_Problem requirements:_ Check each line of the material below for the string "added" and reply with how many have it, nothing more.

• • • • • • •

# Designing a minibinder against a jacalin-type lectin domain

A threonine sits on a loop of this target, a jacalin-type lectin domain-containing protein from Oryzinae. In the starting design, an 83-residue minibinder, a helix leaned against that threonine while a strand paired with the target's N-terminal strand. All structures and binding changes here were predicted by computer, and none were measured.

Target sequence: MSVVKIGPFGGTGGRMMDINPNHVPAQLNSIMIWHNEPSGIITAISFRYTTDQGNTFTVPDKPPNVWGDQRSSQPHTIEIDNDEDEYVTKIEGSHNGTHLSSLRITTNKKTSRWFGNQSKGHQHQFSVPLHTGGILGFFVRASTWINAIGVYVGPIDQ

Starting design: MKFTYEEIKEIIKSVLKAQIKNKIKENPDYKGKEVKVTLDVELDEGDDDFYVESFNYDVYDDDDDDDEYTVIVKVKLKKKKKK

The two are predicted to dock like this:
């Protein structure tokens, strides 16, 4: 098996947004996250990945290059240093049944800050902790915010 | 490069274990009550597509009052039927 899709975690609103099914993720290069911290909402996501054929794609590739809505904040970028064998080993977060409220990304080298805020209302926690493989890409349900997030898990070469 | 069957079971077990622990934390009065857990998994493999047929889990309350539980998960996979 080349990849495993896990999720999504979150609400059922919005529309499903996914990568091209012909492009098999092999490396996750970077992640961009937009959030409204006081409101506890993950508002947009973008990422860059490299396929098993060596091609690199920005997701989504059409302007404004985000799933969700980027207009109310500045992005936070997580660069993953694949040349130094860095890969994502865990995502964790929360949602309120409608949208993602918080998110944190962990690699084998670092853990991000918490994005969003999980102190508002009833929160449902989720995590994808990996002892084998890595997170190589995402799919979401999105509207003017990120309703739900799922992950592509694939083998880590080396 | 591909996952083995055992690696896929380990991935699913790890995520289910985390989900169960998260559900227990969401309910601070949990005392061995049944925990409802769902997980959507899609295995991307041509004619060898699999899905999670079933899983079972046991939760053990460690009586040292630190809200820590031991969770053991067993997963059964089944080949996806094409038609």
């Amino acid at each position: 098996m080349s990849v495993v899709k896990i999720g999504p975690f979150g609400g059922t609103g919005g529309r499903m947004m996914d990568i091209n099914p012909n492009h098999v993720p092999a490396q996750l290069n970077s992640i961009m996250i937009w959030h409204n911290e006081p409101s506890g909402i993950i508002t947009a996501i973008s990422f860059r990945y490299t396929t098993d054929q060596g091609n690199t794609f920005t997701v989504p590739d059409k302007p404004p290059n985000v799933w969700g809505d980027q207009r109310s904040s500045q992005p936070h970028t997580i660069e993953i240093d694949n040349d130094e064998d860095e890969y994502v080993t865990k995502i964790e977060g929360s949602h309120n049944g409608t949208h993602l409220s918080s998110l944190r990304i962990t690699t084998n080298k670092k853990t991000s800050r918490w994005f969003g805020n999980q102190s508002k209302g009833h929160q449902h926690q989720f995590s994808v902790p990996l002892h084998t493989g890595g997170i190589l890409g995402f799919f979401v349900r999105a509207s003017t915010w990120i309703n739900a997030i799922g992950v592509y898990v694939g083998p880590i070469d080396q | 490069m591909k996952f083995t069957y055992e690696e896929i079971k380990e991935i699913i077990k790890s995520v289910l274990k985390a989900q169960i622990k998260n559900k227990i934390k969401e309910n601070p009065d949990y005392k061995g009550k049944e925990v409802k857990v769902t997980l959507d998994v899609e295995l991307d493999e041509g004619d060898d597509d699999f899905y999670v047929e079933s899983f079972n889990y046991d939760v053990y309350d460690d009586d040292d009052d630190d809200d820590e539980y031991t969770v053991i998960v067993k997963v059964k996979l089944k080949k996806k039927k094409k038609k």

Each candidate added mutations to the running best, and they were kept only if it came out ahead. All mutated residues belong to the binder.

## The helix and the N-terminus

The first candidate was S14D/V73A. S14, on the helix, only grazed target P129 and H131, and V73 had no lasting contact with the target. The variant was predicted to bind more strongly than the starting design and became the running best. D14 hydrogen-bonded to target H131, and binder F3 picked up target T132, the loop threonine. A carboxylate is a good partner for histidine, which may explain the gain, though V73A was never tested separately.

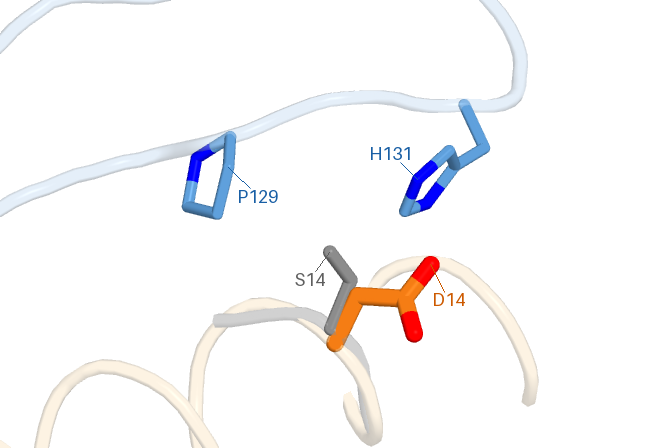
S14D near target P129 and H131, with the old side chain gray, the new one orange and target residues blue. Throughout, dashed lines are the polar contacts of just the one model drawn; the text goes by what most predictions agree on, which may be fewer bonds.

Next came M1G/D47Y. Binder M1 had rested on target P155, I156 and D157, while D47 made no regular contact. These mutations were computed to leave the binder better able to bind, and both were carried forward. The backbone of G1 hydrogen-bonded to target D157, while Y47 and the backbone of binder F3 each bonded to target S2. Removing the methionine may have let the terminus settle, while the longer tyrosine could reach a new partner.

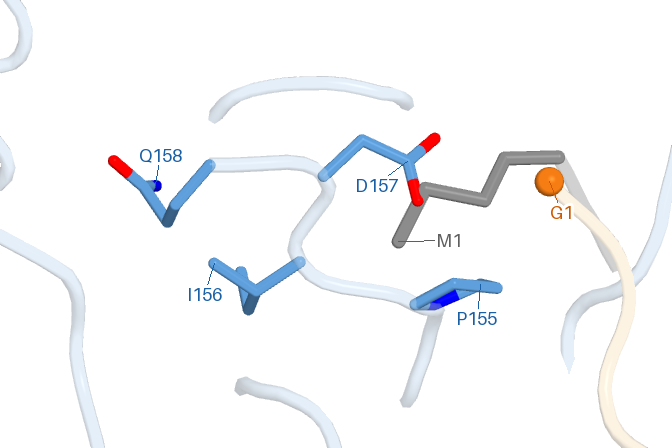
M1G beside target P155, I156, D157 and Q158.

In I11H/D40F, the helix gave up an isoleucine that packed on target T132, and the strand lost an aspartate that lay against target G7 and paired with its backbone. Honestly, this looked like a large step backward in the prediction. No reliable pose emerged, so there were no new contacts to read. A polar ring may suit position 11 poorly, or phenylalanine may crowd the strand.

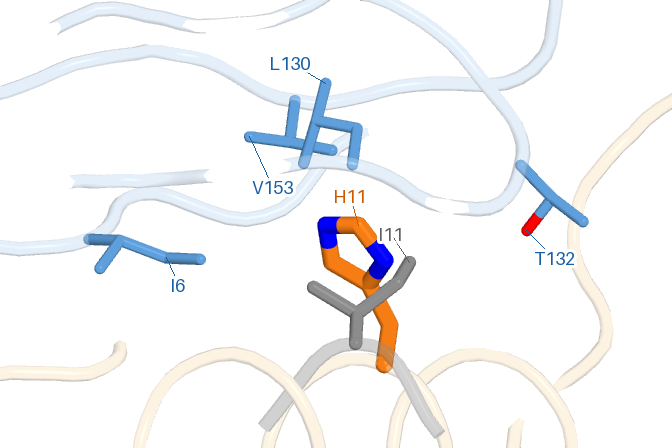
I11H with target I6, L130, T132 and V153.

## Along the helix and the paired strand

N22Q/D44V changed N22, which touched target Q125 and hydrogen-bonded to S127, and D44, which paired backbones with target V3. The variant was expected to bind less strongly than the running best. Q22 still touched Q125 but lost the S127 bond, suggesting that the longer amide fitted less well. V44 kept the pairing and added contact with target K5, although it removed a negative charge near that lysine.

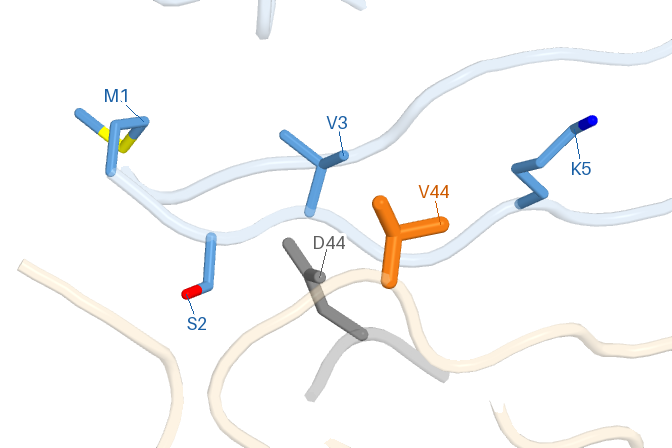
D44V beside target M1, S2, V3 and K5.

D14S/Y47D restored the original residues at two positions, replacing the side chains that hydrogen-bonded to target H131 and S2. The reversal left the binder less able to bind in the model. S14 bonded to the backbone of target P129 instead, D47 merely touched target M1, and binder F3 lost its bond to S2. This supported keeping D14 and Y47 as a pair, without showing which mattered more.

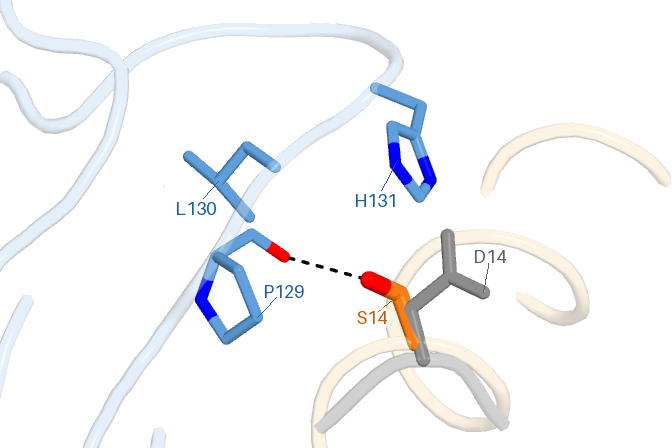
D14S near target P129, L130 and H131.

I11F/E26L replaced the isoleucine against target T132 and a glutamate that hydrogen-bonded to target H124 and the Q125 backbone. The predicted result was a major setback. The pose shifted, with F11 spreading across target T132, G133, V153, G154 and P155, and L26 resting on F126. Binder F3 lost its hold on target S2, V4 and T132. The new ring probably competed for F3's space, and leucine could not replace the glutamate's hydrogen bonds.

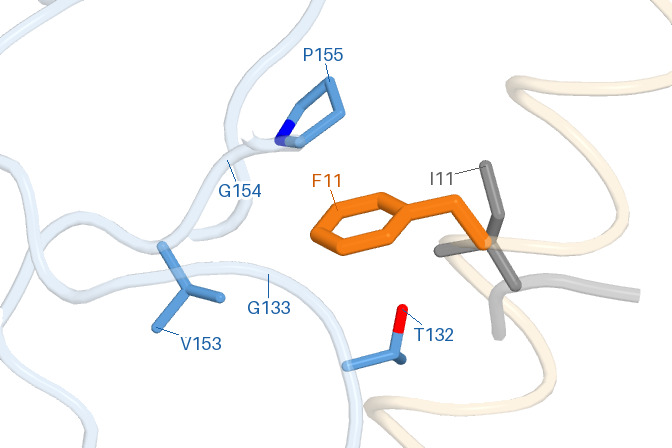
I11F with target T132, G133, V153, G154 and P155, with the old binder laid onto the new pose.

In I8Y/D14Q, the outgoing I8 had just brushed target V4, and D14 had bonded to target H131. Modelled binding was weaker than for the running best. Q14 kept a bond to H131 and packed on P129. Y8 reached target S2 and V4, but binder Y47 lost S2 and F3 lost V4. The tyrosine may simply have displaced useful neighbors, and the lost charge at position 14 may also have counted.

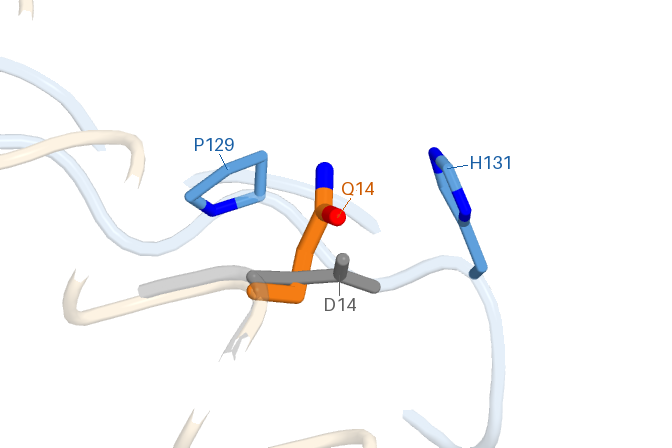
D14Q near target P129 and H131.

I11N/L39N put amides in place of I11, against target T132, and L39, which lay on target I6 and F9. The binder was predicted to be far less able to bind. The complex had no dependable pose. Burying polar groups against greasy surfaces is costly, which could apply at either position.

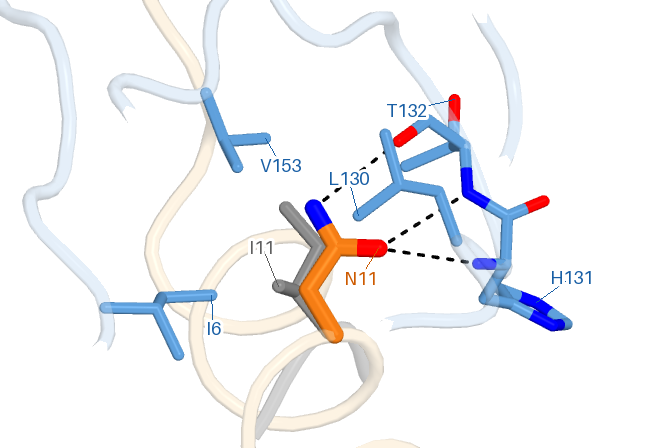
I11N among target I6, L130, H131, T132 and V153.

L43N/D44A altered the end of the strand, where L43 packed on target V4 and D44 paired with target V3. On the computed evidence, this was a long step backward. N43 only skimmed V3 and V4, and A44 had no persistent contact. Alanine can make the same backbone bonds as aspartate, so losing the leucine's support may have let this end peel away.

• • • • • • •

_Finished task:_ 2